Я прохожу мимо обломков, через скопление людей и заражённых иных, кто теперь, как и мы, не отделяет себя от других. У всех на лицах усталость, горечь, осознание: чтобы выжить — пришлось отдать больше, чем мы думали возможным.
И тут я вижу Даниру.
Она стоит в стороне, у стены уцелевшего здания. Измождённая, с потухшими глазами, как будто сама уже давно перестала верить в то, что этот день наступит, но рядом с ней — двое детей.
Хрупкие, в одежде на несколько размеров больше, держатся за её юбку, вжимаются в неё, будто весь мир всё ещё может рассыпаться.
Я не сразу её узнаю. Волосы потускнели, лицо осунулось. Но она всё так же держится прямо. Гордо. Молча.
— Ты ведь… — вырывается у меня почти шёпотом.
Да. Это она. Та, с кого всё началось. Та, кто — из страха, глупости или желания выжить — выдала меня коменданту. Когда всё было иначе. Когда я ещё была человеком вечность назад.
В груди что-то холодеет и сжимается.
На какой-то миг я хочу отвернуться. Уйти. Или сказать всё, что копилось. Все слова, которые не сказала тогда, когда меня сдали. Когда я думала, что умираю. Когда в меня вживили новую суть.
Но я смотрю на детей. Их щёки чуть округлились. В глазах — тень, но уже не голод. Они не вконец измождены. Видно, что кто-то о них позаботился. Видно, что Данира сражалась — по-своему.
Она смотрит на меня, но не просит прощения и не оправдывается.
Просто стоит — как человек, которому больно и который всё ещё защищает тех, кто у него остался.
Я чувствую, как в груди шевелится старое воспоминание, которое когда-то причиняло мне боль, как открытая рана. Но теперь… теперь оно просто есть, как обычный рубец.
Я делаю шаг ближе. Смотрю ей в глаза.
— Всё хорошо, — говорю тихо, не для толпы, только для неё. — Уже всё хорошо.

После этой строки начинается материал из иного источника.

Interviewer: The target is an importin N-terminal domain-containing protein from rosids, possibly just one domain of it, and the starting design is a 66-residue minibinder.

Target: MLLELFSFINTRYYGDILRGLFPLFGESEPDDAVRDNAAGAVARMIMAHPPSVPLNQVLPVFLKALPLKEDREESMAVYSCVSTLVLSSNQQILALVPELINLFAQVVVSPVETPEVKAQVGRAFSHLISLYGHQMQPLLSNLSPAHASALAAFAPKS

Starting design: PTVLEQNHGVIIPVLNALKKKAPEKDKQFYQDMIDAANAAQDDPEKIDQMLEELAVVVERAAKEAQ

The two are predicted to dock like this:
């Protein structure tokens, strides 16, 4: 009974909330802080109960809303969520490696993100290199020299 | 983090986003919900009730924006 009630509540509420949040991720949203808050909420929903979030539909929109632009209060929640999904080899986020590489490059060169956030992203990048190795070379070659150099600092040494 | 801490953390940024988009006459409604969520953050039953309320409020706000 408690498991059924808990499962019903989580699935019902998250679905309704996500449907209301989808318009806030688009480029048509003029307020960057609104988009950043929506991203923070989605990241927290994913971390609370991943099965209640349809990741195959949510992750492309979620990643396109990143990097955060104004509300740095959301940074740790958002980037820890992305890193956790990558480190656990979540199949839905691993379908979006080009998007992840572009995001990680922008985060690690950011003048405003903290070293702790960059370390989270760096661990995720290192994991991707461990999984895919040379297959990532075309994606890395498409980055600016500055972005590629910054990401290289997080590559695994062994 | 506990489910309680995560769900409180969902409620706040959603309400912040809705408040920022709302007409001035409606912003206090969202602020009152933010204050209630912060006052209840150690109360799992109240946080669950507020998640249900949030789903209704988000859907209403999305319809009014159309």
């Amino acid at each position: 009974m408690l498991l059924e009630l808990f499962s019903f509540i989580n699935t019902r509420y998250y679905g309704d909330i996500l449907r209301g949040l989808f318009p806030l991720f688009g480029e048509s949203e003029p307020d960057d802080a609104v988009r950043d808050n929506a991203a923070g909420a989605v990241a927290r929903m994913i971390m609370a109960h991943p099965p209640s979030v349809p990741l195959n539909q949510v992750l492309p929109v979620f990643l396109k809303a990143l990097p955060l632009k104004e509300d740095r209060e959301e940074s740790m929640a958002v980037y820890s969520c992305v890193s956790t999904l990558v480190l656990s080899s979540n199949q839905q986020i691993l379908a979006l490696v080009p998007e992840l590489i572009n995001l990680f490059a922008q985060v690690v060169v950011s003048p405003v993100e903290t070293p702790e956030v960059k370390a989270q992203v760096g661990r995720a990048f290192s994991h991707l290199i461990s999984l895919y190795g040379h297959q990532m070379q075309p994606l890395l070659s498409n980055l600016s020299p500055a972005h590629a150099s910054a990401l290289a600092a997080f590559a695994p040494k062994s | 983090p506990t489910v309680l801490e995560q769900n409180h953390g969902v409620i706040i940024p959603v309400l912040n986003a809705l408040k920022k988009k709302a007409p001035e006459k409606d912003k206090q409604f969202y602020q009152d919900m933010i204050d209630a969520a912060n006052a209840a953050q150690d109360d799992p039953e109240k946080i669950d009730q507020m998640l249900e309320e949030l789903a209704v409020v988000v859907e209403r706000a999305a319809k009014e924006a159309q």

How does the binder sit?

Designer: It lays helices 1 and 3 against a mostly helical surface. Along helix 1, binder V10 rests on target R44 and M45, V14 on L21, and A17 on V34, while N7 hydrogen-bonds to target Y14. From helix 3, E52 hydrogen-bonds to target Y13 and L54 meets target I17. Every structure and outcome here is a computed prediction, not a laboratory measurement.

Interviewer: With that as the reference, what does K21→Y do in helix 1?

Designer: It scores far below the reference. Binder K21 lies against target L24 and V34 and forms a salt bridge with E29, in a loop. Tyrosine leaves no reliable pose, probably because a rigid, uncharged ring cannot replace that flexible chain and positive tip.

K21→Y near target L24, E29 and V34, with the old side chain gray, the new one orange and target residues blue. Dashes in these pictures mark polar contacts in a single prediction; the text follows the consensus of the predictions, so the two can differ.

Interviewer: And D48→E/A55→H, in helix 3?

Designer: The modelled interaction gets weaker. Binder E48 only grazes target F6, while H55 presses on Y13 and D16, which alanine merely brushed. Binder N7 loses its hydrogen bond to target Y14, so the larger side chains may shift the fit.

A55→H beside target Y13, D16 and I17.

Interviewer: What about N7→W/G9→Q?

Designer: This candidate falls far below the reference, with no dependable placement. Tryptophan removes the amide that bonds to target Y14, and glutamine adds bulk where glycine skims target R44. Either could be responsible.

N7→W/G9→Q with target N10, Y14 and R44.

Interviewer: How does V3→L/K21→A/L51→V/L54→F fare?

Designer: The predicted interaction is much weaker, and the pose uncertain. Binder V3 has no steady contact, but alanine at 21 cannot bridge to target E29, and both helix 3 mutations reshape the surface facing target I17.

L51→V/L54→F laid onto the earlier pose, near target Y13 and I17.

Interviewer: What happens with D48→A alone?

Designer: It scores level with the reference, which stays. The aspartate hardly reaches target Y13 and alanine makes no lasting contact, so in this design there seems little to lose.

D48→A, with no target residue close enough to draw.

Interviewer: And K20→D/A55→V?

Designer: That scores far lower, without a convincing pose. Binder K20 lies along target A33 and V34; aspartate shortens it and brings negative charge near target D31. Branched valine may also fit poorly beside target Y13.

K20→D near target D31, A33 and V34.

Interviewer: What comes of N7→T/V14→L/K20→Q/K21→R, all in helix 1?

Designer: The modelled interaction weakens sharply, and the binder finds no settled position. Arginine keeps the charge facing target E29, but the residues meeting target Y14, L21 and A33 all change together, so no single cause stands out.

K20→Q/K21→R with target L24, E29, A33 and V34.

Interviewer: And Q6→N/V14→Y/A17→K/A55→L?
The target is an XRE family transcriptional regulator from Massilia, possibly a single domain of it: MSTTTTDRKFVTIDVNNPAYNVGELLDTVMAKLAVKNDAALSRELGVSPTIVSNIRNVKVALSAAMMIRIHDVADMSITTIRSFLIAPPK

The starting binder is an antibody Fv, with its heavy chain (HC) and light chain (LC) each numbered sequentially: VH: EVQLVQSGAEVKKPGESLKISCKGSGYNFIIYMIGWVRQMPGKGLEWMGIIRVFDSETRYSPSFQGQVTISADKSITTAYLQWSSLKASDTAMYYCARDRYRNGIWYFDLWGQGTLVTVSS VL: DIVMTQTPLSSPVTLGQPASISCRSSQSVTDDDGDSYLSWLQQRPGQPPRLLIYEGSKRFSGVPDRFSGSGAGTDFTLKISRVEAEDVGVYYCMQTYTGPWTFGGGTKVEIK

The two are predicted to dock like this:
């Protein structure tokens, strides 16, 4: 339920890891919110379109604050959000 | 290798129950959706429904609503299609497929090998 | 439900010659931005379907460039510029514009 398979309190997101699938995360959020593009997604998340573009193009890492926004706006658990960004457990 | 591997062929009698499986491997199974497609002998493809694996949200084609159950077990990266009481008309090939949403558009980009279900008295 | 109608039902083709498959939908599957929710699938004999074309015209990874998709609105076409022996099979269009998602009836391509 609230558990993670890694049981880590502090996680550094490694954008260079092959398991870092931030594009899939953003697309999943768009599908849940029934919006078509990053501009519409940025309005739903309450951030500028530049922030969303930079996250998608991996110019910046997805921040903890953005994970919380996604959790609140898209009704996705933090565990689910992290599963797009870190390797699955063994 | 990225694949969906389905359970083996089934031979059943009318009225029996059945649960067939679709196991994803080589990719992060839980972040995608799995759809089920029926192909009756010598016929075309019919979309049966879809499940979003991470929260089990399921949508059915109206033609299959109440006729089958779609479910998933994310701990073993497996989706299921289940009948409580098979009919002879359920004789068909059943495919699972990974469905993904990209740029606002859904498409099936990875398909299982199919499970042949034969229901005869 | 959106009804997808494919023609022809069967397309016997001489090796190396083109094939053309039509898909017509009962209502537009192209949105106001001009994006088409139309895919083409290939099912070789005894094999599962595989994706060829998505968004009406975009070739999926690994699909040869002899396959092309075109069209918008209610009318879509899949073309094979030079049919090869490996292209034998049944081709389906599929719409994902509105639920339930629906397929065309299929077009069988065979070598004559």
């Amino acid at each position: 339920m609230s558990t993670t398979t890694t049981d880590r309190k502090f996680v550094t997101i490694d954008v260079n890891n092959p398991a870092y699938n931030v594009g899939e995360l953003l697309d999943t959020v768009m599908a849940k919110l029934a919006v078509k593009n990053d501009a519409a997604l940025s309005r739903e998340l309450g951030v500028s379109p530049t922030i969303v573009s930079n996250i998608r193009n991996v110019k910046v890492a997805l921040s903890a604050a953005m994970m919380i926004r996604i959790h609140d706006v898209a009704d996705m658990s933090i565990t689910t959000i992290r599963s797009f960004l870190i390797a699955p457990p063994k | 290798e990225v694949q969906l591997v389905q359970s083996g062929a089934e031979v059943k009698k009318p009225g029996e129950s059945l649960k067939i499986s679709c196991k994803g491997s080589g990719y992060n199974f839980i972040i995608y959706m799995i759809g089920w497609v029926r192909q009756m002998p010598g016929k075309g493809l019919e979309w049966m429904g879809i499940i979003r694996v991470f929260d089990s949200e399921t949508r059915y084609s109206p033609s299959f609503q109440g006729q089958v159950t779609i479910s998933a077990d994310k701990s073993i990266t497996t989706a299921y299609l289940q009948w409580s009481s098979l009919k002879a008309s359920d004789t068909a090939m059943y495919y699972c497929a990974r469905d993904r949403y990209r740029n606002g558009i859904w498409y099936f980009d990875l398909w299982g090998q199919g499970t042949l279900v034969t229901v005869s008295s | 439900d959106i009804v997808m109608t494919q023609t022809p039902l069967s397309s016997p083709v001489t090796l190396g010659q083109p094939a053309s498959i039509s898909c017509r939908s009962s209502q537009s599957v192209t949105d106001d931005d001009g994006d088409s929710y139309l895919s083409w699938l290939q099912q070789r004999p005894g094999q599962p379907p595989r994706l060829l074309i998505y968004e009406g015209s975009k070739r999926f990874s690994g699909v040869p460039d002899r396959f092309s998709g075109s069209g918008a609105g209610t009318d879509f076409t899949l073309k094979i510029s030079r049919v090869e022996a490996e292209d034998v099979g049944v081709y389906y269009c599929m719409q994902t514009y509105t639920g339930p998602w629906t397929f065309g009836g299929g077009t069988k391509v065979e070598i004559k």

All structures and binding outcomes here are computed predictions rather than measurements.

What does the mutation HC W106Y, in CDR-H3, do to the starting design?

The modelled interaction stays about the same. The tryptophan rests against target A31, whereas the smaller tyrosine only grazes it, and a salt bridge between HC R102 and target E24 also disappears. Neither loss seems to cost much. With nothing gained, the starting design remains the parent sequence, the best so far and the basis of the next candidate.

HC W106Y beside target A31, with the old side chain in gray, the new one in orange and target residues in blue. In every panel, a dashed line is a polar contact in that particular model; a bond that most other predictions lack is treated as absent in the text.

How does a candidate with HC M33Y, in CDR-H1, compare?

Она выдыхает. Неуверенно кивает и впервые я вижу, как её губы едва заметно дрожат.
Я не чувствую ненависти. Даже не гнева. Только… лёгкую, усталую грусть. Это было давно. В той жизни, где я боялась холода, где сердце билось только за выживание.
Сейчас — оно бьётся за всех.
И я иду дальше, сквозь пепел, сквозь свет нового рассвета.
Вскоре я стою в проёме разрушенной арки — бывшей опоры сторожевой вышки, с которой когда-то смотрела на вражеский крейсер. Теперь от него остался только след в небе, разорванная линия облаков.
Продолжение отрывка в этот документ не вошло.